Джейн резко выпрямляется. Ата все еще здесь. Ата, которая лежит на кровати и не шевелится.
– Насколько серьезно больна моя двоюродная сестра?
Медсестра уклоняется от ответа и произносит извиняющимся тоном:
– Будет лучше, если вы поговорите об этом с доктором. Но я думаю, чем скорей дети Эвелин приедут к ней, тем лучше.
Джейн за всю жизнь били только один раз – это сделал сожитель матери с татуировкой в виде змеи, обвившейся вокруг лодыжек, – и чувства, испытанные ею тогда, были точно такими, как сейчас: удар, а за ним внезапная неспособность дышать.
– Энджел сказала, что сообщила детям Эвелин о серьезности ситуации. Им следует поторопиться, чтобы не опоздать.
– Но как это устроить? – тревожно спрашивает Джейн.
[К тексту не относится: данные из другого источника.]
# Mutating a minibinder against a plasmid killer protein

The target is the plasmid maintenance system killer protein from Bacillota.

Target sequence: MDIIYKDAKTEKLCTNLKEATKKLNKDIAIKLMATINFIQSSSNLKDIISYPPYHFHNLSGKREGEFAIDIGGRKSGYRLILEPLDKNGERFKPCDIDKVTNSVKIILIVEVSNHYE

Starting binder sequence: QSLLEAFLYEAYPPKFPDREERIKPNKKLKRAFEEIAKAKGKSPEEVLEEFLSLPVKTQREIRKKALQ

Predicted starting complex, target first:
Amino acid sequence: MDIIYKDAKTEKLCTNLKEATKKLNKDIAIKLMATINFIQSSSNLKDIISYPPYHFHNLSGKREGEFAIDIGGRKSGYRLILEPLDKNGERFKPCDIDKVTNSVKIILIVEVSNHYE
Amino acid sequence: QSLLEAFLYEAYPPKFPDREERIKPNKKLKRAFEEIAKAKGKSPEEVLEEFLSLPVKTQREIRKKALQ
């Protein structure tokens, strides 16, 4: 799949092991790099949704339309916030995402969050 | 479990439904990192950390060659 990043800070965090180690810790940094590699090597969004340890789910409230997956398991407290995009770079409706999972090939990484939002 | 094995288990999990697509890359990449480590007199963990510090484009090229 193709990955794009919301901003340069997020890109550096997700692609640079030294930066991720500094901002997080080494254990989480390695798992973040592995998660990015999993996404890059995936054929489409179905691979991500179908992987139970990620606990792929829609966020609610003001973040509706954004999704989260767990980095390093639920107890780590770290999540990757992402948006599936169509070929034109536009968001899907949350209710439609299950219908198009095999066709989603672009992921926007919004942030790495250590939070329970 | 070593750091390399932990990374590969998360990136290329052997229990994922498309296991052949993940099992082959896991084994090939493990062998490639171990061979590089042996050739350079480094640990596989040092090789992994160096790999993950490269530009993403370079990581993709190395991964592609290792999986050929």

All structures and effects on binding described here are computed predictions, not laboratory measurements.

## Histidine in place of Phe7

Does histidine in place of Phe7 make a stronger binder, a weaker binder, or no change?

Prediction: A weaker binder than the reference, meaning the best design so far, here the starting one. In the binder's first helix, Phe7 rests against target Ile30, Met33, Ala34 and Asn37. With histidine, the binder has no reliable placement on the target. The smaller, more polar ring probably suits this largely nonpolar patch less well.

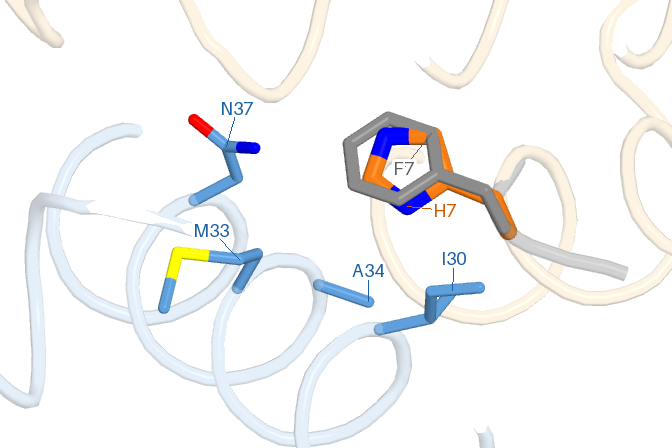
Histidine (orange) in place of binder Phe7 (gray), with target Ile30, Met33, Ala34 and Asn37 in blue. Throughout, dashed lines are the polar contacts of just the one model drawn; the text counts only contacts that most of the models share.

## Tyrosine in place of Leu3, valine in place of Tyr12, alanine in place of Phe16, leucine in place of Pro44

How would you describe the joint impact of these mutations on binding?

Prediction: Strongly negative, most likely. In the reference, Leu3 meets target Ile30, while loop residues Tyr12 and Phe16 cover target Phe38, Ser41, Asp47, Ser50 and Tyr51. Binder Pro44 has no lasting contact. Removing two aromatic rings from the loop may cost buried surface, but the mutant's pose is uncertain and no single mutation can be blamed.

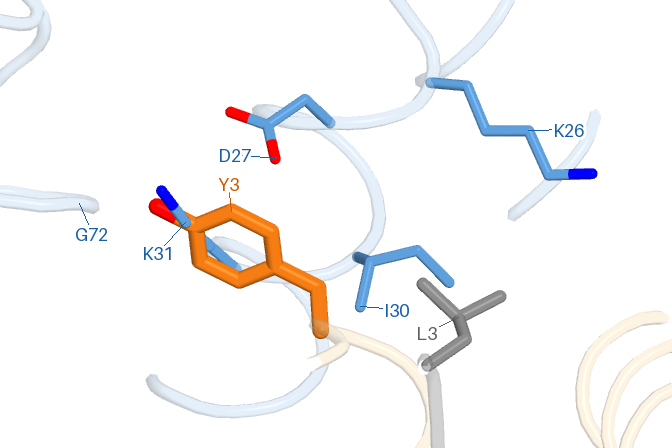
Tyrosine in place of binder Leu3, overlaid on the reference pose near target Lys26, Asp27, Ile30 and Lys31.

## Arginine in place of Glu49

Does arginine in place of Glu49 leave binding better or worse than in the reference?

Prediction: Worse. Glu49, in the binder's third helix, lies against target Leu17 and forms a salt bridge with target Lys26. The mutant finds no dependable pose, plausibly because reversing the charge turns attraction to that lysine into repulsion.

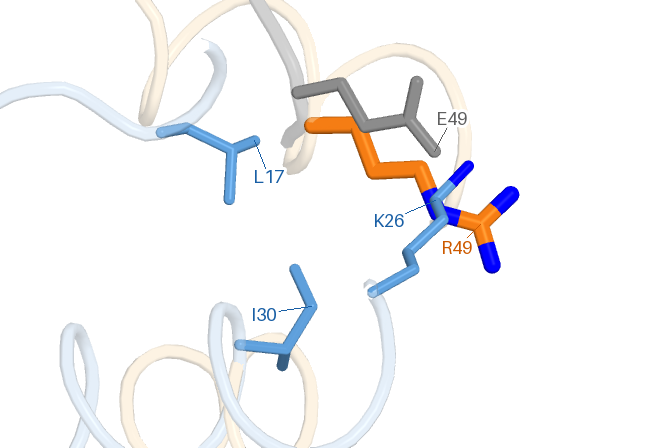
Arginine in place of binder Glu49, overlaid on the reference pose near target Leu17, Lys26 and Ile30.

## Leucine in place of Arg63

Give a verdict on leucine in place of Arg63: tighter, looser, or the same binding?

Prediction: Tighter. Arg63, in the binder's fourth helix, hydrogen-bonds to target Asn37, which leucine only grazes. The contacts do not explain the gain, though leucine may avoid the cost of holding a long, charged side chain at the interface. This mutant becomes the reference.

Медсестра ничего не понимает. Все не так просто. Им понадобятся визы. Деньги. А как быть с Роем?
– Вы имеете в виду инвалида? Энджел мне о нем рассказала. Бедняжка. Ну, он, наверное, останется дома, но Энджел говорит, дочери могут приехать. Ну, и другой сын…
Ярость охватывает Джейн. Зачем Энджел говорит все это, зная о трудностях? Если все так просто, почему сама Энджел не видела своих детей столько лет?